[AIM OF THE TASK] Print only the lines below from the one with "L70->V near target" to the one with "## Q41->N + P72->A", both included, exactly as they stand. Leave pictures out.

Stored records
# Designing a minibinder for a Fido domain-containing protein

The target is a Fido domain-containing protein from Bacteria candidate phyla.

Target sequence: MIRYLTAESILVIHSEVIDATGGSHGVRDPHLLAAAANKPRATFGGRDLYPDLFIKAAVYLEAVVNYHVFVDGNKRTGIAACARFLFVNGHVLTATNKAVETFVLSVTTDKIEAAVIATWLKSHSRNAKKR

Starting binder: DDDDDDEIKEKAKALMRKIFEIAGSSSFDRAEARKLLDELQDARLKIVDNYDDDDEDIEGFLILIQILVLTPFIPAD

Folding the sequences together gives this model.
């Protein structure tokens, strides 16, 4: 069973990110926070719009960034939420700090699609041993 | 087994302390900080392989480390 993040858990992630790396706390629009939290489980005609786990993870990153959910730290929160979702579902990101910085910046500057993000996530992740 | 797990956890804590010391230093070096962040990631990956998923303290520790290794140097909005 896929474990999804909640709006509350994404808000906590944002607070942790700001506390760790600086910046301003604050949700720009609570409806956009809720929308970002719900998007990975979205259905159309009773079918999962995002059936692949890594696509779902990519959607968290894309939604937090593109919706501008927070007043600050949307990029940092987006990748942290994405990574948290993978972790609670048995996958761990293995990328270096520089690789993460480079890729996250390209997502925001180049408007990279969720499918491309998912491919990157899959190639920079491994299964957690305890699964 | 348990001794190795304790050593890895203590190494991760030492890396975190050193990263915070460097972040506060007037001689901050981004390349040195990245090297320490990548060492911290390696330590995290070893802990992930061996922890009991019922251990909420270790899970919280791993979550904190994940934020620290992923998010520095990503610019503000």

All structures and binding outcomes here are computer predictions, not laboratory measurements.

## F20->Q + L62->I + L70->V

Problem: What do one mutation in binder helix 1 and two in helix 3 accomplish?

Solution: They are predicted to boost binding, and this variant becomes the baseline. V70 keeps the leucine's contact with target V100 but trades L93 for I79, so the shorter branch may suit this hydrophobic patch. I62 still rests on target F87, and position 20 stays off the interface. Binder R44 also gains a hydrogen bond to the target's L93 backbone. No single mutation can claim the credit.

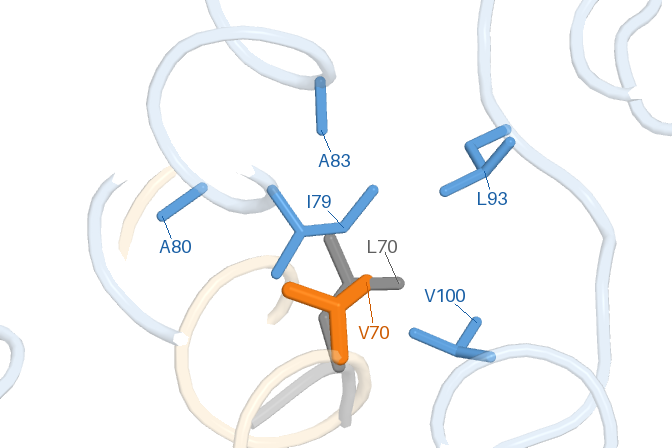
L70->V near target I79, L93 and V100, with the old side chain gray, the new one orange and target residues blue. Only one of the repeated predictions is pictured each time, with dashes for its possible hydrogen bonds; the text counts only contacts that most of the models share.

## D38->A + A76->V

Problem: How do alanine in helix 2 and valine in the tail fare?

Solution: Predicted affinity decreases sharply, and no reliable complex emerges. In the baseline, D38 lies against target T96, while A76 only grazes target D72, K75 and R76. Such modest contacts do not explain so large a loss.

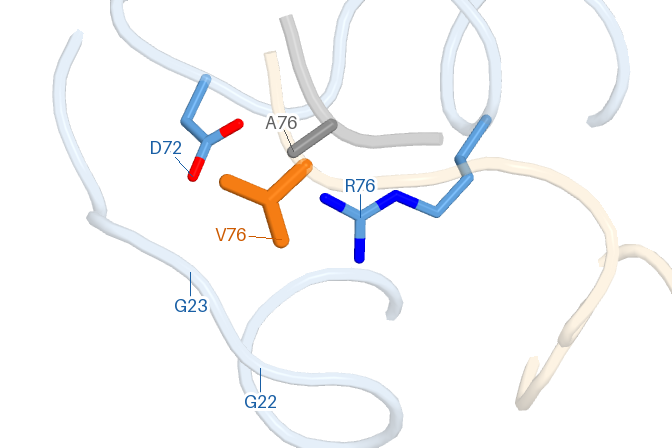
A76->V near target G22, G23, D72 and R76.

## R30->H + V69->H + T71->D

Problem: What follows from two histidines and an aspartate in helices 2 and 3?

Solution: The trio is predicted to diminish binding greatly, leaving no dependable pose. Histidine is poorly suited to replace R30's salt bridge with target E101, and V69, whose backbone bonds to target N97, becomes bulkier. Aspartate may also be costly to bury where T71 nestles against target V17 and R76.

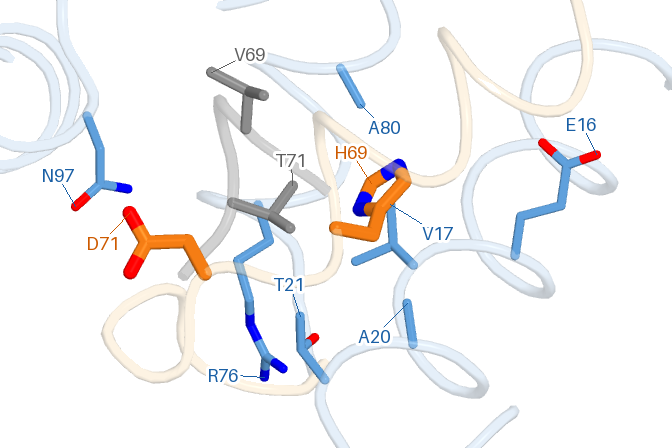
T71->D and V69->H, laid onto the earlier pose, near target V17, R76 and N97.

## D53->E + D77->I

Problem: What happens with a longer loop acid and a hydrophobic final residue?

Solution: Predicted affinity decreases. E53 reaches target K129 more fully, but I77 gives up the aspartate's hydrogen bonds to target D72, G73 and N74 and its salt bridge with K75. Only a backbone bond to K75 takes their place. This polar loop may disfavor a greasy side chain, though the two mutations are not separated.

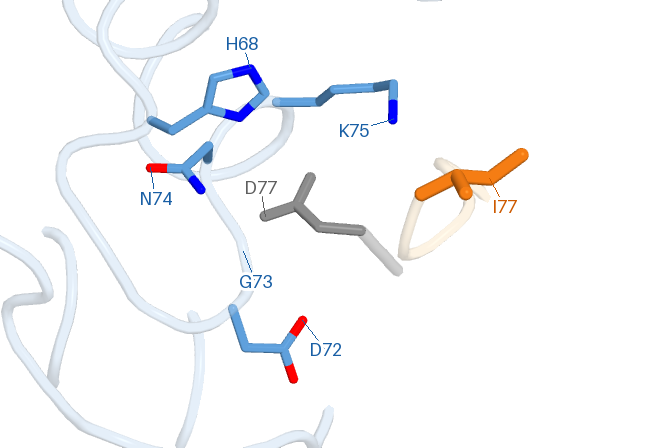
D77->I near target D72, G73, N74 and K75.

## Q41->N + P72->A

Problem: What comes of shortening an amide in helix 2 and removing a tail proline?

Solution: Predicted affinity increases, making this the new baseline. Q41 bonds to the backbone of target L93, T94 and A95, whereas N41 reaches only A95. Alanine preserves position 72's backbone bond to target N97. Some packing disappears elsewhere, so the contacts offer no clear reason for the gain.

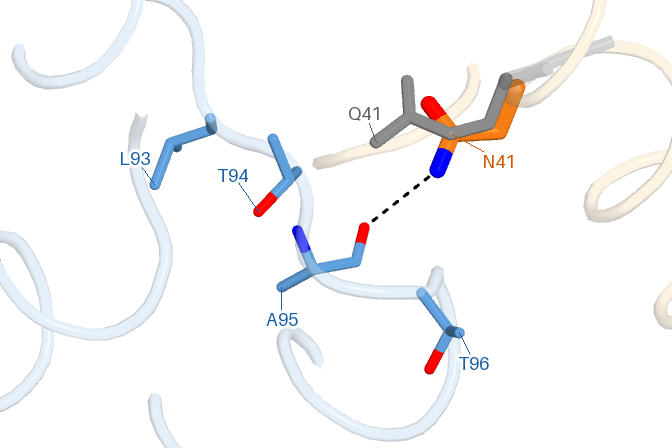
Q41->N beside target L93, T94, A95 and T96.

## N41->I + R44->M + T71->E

[EXERCISE ANSWER]
L70->V near target I79, L93 and V100, with the old side chain gray, the new one orange and target residues blue. Only one of the repeated predictions is pictured each time, with dashes for its possible hydrogen bonds; the text counts only contacts that most of the models share.

## D38->A + A76->V

Problem: How do alanine in helix 2 and valine in the tail fare?

Solution: Predicted affinity decreases sharply, and no reliable complex emerges. In the baseline, D38 lies against target T96, while A76 only grazes target D72, K75 and R76. Such modest contacts do not explain so large a loss.

A76->V near target G22, G23, D72 and R76.

## R30->H + V69->H + T71->D

Problem: What follows from two histidines and an aspartate in helices 2 and 3?

Solution: The trio is predicted to diminish binding greatly, leaving no dependable pose. Histidine is poorly suited to replace R30's salt bridge with target E101, and V69, whose backbone bonds to target N97, becomes bulkier. Aspartate may also be costly to bury where T71 nestles against target V17 and R76.

T71->D and V69->H, laid onto the earlier pose, near target V17, R76 and N97.

## D53->E + D77->I

Problem: What happens with a longer loop acid and a hydrophobic final residue?

Solution: Predicted affinity decreases. E53 reaches target K129 more fully, but I77 gives up the aspartate's hydrogen bonds to target D72, G73 and N74 and its salt bridge with K75. Only a backbone bond to K75 takes their place. This polar loop may disfavor a greasy side chain, though the two mutations are not separated.

D77->I near target D72, G73, N74 and K75.

## Q41->N + P72->A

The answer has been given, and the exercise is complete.